The task:
Look through the entries that follow and count the lines with the word "YCII". The reply is that number alone.

(Beginning of Data extract)

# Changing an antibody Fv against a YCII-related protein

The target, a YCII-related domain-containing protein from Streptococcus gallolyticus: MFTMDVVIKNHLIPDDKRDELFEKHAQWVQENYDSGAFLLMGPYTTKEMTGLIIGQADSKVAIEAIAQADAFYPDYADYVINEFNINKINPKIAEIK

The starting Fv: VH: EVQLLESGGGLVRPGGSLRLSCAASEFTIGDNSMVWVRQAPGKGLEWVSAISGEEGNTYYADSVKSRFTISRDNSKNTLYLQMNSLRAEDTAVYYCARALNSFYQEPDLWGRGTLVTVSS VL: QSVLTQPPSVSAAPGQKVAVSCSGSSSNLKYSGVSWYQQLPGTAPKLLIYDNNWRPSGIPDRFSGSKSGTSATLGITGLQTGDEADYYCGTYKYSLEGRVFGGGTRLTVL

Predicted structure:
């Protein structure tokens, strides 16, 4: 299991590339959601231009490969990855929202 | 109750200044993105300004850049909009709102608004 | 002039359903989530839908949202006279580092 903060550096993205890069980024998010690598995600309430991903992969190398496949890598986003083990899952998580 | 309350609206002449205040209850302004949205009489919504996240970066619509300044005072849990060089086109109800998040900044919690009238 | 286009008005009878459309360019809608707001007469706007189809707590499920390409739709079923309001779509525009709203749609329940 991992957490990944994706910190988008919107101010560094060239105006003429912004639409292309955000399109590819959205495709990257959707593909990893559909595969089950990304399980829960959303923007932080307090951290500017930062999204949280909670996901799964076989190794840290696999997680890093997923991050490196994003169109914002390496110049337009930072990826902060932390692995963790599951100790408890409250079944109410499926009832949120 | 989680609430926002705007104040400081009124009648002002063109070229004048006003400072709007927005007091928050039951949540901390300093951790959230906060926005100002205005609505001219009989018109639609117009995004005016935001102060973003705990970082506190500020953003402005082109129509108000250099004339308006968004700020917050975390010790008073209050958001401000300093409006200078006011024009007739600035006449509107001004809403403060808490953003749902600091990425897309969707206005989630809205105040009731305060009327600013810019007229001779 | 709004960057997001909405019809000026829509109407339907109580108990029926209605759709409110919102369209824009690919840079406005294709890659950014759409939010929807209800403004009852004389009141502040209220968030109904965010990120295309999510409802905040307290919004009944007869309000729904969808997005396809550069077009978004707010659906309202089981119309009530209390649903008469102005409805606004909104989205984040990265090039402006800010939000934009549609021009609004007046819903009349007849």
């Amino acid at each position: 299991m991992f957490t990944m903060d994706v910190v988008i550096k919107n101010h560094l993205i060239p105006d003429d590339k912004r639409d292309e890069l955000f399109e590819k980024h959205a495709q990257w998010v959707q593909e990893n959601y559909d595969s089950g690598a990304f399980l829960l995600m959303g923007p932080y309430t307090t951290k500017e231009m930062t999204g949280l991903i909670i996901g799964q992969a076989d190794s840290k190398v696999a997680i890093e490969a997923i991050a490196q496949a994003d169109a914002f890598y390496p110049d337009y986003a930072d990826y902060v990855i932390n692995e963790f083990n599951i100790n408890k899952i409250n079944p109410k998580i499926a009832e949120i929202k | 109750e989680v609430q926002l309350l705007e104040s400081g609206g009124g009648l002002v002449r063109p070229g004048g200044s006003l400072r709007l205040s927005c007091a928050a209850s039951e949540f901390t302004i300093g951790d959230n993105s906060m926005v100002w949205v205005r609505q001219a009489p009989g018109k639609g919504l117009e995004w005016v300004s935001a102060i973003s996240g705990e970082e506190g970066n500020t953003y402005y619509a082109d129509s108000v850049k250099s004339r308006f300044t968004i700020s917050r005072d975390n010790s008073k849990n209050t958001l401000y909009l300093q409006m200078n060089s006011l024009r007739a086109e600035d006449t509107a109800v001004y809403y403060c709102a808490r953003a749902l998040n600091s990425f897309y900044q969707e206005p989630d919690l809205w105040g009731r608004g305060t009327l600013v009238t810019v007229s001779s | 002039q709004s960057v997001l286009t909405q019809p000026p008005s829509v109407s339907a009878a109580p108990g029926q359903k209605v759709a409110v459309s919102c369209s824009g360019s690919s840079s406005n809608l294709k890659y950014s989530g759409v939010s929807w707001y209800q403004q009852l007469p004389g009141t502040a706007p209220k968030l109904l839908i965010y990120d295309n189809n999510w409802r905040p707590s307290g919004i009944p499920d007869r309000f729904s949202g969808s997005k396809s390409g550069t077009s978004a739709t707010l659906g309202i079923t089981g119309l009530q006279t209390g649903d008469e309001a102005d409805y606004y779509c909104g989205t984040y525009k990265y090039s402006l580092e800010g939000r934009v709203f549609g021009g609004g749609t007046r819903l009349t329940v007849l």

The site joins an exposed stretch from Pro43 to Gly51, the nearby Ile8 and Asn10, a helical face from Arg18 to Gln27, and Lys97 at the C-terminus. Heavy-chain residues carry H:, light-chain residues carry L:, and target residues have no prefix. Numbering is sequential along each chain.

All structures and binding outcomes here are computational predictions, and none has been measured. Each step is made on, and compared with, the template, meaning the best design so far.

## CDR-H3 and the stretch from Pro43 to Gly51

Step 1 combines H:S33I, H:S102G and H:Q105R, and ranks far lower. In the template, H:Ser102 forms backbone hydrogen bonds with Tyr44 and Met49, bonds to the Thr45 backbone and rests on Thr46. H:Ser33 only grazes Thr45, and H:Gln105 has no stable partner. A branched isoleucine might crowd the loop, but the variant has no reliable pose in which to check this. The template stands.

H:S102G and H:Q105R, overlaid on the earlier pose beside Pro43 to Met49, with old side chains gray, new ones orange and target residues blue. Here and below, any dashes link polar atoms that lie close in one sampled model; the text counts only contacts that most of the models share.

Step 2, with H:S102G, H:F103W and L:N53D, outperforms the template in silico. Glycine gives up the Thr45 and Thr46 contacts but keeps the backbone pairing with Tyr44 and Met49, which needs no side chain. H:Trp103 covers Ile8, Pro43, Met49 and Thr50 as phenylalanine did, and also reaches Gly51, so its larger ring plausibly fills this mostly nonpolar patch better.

(End of Data extract)

Your response:
2